30% of Americans are in poverty or close to it

From 2000 – 2008 poverty grew at a rate twice that of population growth. Not surprising, really. During that period, there was a massive transfer of wealth from us to a few elites.

Of course, the economy got even worse in 2009, so the poverty rate is certainly even higher now – as Wall Street paid themselves record bonuses after getting bailed out by a complaint federal government.

If this doesn’t make you angry, it should.

Hartford CT and Youngstown OH are tied at 33.5% for highest poverty rate in primary cities.

I grew up near Hartford and lived there again in 2007. It’s been circling the drain since I was a kid.

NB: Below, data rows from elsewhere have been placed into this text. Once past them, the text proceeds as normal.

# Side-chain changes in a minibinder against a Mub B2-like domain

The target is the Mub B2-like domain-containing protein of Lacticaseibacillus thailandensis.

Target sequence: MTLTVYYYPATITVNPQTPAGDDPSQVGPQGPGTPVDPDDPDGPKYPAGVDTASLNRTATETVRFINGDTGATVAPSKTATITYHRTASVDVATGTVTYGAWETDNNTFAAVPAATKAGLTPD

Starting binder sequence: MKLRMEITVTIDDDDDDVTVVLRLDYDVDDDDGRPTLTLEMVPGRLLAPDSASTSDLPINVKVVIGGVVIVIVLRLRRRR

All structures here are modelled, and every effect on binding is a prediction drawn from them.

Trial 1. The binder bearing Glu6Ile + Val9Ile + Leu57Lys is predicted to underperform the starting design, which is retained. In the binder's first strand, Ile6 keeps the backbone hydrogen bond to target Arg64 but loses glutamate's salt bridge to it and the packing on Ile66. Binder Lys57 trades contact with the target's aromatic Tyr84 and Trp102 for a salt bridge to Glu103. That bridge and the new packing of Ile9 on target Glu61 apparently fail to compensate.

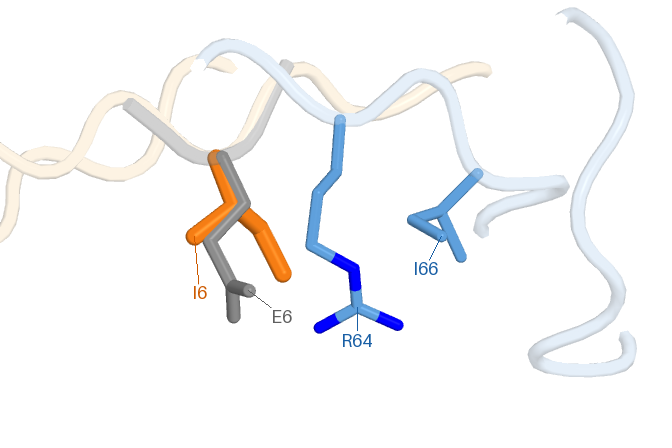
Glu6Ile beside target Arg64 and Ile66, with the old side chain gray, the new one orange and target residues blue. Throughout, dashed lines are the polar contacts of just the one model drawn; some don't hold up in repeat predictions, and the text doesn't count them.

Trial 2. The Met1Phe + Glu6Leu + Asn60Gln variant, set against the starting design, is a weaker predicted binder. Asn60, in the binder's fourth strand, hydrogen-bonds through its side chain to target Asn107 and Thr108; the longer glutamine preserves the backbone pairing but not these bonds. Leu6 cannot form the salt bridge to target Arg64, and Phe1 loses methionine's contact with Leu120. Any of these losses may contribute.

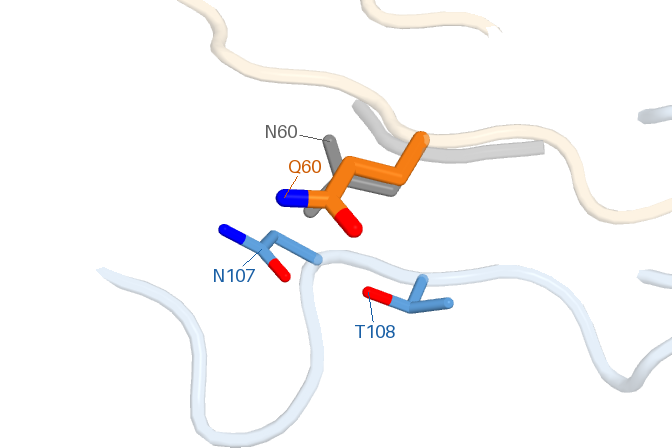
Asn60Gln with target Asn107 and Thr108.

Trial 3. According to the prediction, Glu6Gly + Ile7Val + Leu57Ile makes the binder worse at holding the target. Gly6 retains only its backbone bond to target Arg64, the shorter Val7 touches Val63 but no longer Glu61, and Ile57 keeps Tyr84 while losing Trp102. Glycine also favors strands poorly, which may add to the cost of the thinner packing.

Something like 33% of children in Hartford have one or both parents in prison. It’s appalling. And their supposedly reformist, progressive mayor was indicted twice on corruption charges last year.

If anyone could have figured out how to bring back Hartford, it would have happened already. It’s the classic donut of urban theory, well-off suburbs surrounding a collapsing city in the middle. The banksters have made things worse for the poor, as witness the accelerating poverty rate, but these problems have been worsening for decades.

5 Comments

  1. You state that it is the federal government that bailed the banks out. We should always make it quite clear that in America, as in Britain, it is not the government that bailed out the banks, it was the tax payers and we will have to foot the bill with massive cuts to social spending and job loses. The governemt will sail along changing the face of its leader every now and again, but we will have to carry the can. The wealthy stay wealthy, the poor get poorer.

  2. Actually they will probably try to (continue to?) inflate their way out of debt. The U.S. money supply has nearly doubled since 2000, meaning that every dollar owed by the Fed (and every dollar we earn) is worth half as much. It can be expected to double again over the next decade– every dollar owed (and earned) will be worth only 25 cents. That’s a nice deal for an indebted government, but not so good for its wage earners.